## AIM OF THE TASK
There is one span to output from the data below: the lines starting at the line with "Mutations in a" and ending at the line with "16, 4: 699997289909929701474990700088". Output it exactly, ends included, nothing more.

Segment Start: ENTRIES SHOWN

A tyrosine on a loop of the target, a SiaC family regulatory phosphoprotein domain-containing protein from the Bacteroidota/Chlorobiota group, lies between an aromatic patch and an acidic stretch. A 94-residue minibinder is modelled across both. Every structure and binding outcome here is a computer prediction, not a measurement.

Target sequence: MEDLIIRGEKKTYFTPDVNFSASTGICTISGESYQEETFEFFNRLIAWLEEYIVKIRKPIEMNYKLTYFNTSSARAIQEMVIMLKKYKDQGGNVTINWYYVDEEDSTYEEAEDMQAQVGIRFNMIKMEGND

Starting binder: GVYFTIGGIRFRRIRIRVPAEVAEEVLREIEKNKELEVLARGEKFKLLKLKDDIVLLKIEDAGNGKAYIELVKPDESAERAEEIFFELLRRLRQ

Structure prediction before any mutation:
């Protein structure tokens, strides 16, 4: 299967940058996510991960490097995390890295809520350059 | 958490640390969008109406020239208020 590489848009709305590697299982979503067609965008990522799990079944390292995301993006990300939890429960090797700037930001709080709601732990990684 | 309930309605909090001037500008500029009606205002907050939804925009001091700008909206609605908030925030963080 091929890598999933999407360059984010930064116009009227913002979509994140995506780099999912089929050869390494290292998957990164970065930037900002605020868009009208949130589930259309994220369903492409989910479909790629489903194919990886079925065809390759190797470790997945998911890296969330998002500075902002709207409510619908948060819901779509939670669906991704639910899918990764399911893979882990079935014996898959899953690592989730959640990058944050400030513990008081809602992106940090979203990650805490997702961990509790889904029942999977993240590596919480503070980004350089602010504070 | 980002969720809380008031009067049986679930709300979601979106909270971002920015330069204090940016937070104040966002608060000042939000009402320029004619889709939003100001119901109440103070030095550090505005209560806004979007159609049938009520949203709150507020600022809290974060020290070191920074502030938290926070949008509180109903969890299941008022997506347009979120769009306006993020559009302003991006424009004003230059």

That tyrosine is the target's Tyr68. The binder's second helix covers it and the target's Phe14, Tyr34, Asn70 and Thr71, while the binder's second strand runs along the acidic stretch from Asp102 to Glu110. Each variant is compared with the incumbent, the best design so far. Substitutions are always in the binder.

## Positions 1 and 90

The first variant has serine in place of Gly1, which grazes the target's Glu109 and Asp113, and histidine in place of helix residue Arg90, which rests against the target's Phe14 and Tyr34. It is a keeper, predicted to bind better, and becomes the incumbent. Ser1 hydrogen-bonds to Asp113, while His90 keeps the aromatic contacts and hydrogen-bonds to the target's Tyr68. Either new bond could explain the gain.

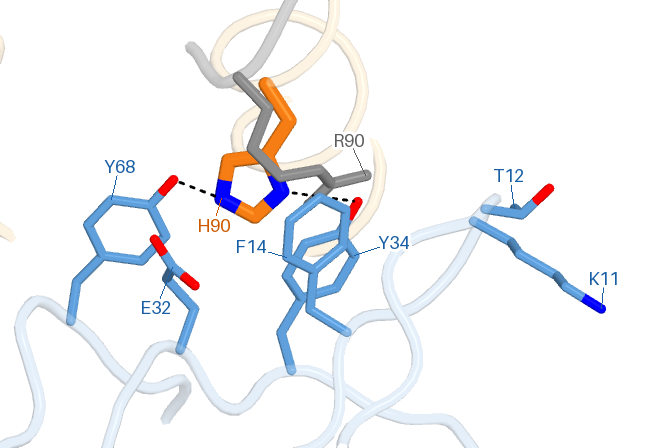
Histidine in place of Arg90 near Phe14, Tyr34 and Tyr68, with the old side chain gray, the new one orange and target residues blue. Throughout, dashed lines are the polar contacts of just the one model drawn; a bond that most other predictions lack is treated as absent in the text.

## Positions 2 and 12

Segment End: ENTRIES SHOWN
Segment Start: ENTRIES SHOWN

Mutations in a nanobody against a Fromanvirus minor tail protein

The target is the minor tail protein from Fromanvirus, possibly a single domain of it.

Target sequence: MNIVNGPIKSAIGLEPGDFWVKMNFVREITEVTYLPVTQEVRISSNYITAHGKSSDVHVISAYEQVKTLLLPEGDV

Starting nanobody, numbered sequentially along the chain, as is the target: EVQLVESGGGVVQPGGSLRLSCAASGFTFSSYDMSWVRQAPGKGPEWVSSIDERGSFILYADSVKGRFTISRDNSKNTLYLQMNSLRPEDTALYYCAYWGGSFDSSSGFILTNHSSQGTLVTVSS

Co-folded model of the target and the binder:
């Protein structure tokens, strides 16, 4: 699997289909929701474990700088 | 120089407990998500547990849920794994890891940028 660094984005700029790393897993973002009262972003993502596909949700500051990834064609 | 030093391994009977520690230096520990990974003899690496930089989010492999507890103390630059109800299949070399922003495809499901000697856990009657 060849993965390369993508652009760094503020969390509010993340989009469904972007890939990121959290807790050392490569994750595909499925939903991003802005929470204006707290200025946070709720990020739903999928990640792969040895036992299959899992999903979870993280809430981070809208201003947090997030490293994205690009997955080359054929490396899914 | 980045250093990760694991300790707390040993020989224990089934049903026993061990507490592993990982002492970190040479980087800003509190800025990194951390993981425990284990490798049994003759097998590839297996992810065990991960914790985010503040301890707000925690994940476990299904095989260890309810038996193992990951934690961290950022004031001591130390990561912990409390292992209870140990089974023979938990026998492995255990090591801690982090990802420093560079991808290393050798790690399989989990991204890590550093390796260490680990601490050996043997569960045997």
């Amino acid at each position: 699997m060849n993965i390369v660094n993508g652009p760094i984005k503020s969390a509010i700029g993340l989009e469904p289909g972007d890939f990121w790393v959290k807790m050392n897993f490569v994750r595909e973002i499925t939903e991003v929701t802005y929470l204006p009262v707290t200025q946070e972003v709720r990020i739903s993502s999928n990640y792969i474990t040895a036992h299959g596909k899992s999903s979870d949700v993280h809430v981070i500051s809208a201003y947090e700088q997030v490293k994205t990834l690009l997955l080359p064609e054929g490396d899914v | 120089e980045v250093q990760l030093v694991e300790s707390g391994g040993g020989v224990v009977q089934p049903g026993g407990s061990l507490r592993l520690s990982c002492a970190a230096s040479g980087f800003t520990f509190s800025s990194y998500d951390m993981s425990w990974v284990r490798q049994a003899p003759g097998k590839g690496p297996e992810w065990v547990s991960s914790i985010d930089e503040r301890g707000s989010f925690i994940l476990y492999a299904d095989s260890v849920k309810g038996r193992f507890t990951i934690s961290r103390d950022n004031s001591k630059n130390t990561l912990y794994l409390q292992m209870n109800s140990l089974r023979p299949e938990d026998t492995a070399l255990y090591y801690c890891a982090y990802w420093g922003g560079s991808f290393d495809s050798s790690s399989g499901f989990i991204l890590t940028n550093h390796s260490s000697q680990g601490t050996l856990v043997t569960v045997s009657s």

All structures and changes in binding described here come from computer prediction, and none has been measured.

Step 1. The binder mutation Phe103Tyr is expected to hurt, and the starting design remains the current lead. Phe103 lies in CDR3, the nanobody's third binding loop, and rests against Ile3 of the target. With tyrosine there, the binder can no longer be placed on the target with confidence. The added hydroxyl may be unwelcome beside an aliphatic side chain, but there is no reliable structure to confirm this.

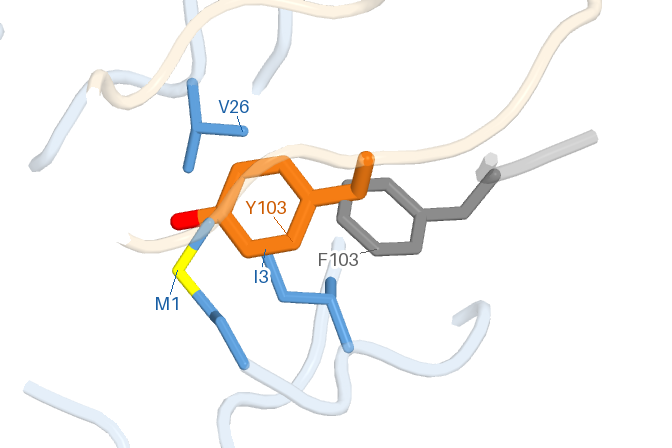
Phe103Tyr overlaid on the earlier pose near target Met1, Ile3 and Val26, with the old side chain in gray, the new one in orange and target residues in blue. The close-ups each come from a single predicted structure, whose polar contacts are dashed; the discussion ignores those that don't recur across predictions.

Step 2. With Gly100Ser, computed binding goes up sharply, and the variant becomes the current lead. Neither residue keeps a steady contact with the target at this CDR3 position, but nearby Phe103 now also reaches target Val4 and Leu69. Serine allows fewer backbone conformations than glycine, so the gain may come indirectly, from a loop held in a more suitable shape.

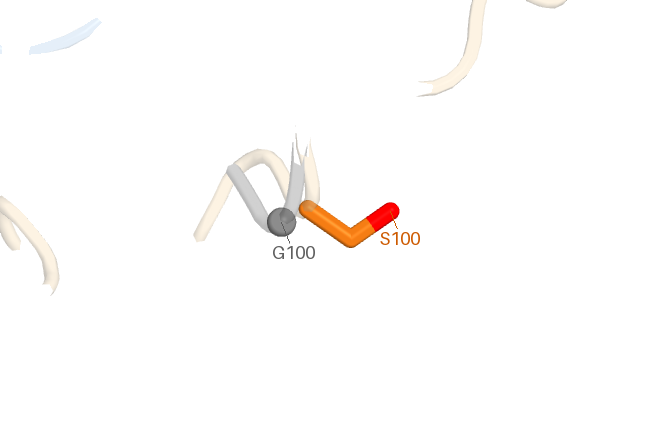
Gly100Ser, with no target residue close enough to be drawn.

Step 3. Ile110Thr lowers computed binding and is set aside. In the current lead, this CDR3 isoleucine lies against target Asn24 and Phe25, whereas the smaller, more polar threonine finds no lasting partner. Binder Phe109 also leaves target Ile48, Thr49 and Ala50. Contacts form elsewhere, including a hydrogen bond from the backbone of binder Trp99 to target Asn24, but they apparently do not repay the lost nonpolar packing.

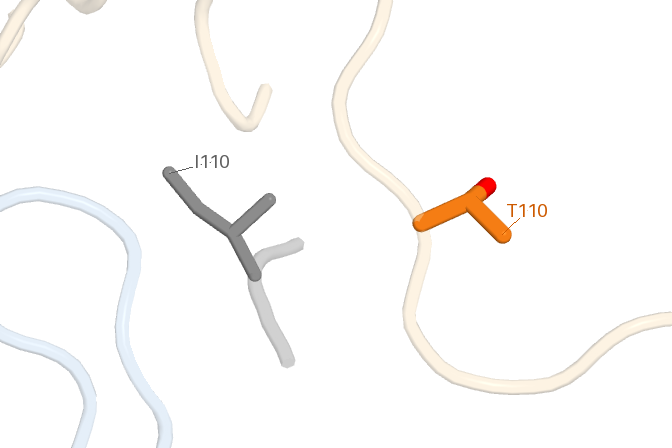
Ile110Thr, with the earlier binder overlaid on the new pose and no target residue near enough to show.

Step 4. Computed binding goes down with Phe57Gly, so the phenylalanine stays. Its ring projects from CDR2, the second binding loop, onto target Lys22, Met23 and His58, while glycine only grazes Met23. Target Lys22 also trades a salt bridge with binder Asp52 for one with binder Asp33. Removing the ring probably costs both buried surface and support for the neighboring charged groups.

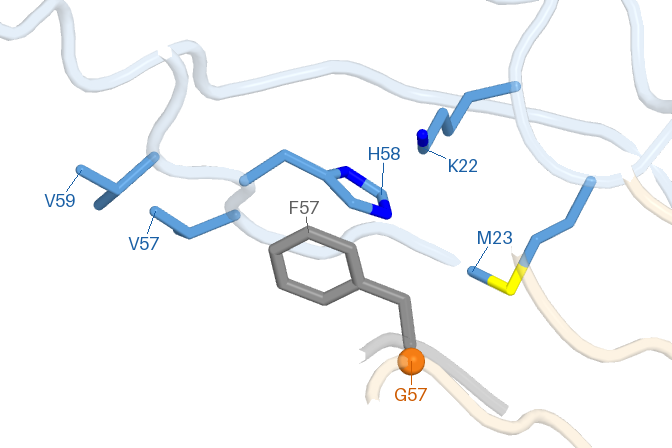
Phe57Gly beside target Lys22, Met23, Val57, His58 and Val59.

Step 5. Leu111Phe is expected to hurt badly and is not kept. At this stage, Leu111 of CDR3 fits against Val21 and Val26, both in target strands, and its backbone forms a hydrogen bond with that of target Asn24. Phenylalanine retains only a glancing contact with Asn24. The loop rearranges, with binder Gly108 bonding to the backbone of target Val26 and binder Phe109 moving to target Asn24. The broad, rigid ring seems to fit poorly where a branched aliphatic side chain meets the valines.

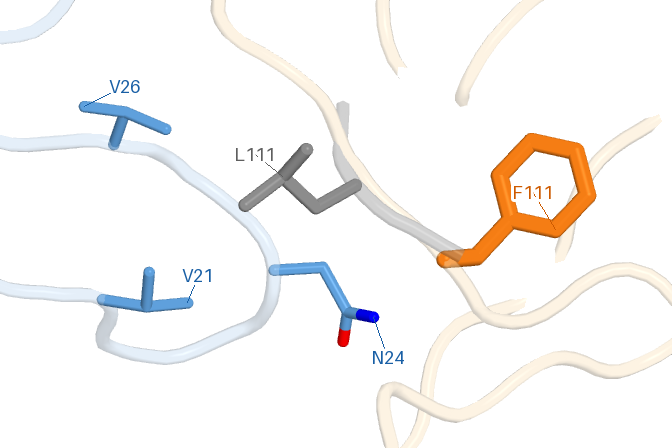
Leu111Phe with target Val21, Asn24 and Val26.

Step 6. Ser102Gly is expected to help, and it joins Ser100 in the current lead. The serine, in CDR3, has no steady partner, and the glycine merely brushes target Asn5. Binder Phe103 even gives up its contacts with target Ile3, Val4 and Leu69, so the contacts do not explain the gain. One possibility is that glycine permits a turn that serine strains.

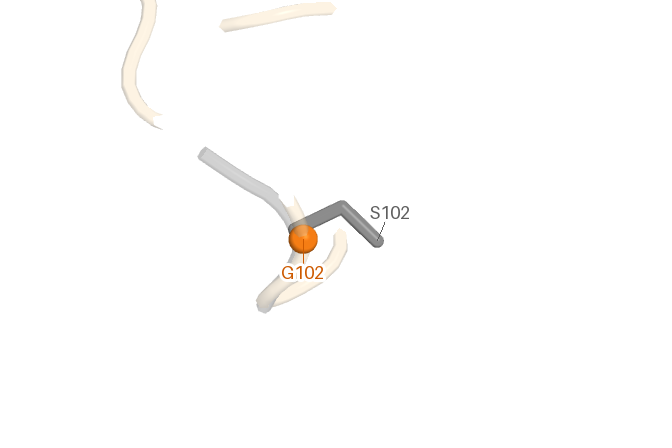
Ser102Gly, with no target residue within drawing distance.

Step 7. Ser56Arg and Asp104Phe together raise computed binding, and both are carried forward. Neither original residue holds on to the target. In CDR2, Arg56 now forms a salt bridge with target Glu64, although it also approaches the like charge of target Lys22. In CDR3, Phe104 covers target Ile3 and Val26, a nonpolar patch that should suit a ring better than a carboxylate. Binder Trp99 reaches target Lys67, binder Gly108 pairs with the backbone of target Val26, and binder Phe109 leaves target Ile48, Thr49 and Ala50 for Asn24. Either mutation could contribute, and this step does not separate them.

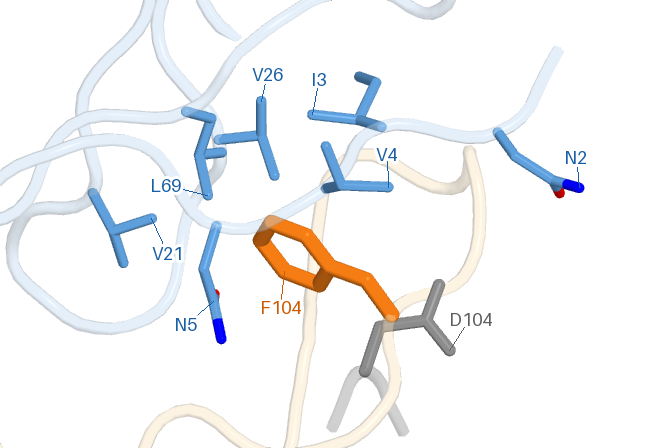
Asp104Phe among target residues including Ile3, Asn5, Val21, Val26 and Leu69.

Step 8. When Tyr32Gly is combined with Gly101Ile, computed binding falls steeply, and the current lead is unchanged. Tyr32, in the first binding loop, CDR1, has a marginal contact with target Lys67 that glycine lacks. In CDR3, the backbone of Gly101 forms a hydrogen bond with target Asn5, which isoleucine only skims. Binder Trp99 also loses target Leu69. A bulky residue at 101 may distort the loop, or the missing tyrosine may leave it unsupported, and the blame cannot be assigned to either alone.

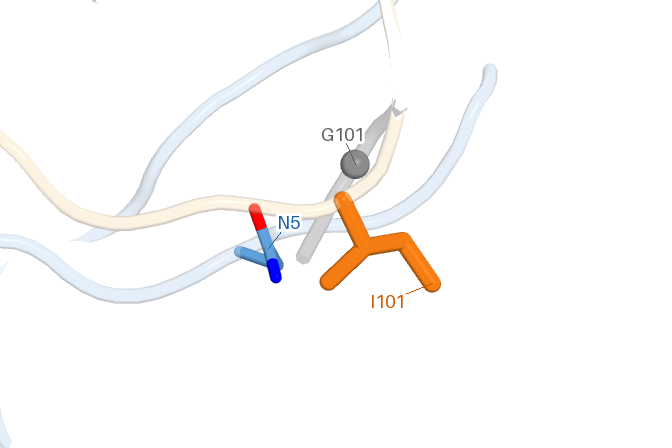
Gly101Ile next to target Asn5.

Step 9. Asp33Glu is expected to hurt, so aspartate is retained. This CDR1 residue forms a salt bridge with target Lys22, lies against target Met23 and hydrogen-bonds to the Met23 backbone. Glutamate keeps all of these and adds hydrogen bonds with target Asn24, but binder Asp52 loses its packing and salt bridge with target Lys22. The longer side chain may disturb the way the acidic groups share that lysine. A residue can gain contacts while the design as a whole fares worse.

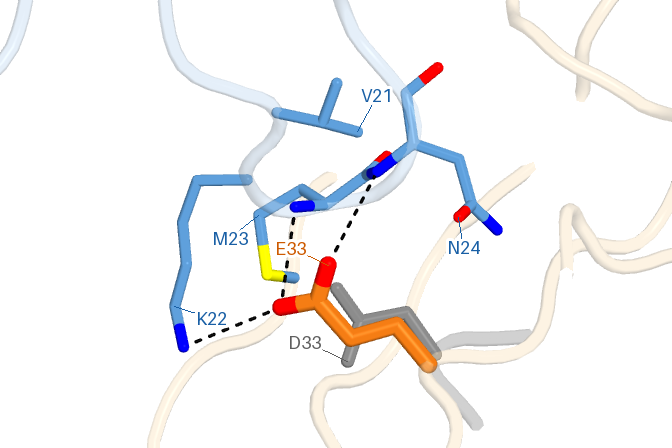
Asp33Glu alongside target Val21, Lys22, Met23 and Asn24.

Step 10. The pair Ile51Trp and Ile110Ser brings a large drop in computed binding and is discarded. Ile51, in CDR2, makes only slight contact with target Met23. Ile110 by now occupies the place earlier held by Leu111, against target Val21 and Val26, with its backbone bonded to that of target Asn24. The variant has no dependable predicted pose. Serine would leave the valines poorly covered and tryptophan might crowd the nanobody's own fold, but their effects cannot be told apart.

Segment End: ENTRIES SHOWN

## WRITTEN REPLY
Mutations in a nanobody against a Fromanvirus minor tail protein

The target is the minor tail protein from Fromanvirus, possibly a single domain of it.

Target sequence: MNIVNGPIKSAIGLEPGDFWVKMNFVREITEVTYLPVTQEVRISSNYITAHGKSSDVHVISAYEQVKTLLLPEGDV

Starting nanobody, numbered sequentially along the chain, as is the target: EVQLVESGGGVVQPGGSLRLSCAASGFTFSSYDMSWVRQAPGKGPEWVSSIDERGSFILYADSVKGRFTISRDNSKNTLYLQMNSLRPEDTALYYCAYWGGSFDSSSGFILTNHSSQGTLVTVSS

Co-folded model of the target and the binder:
């Protein structure tokens, strides 16, 4: 699997289909929701474990700088 | 120089407990998500547990849920794994890891940028 660094984005700029790393897993973002009262972003993502596909949700500051990834064609 | 030093391994009977520690230096520990990974003899690496930089989010492999507890103390630059109800299949070399922003495809499901000697856990009657 060849993965390369993508652009760094503020969390509010993340989009469904972007890939990121959290807790050392490569994750595909499925939903991003802005929470204006707290200025946070709720990020739903999928990640792969040895036992299959899992999903979870993280809430981070809208201003947090997030490293994205690009997955080359054929490396899914 | 980045250093990760694991300790707390040993020989224990089934049903026993061990507490592993990982002492970190040479980087800003509190800025990194951390993981425990284990490798049994003759097998590839297996992810065990991960914790985010503040301890707000925690994940476990299904095989260890309810038996193992990951934690961290950022004031001591130390990561912990409390292992209870140990089974023979938990026998492995255990090591801690982090990802420093560079991808290393050798790690399989989990991204890590550093390796260490680990601490050996043997569960045997």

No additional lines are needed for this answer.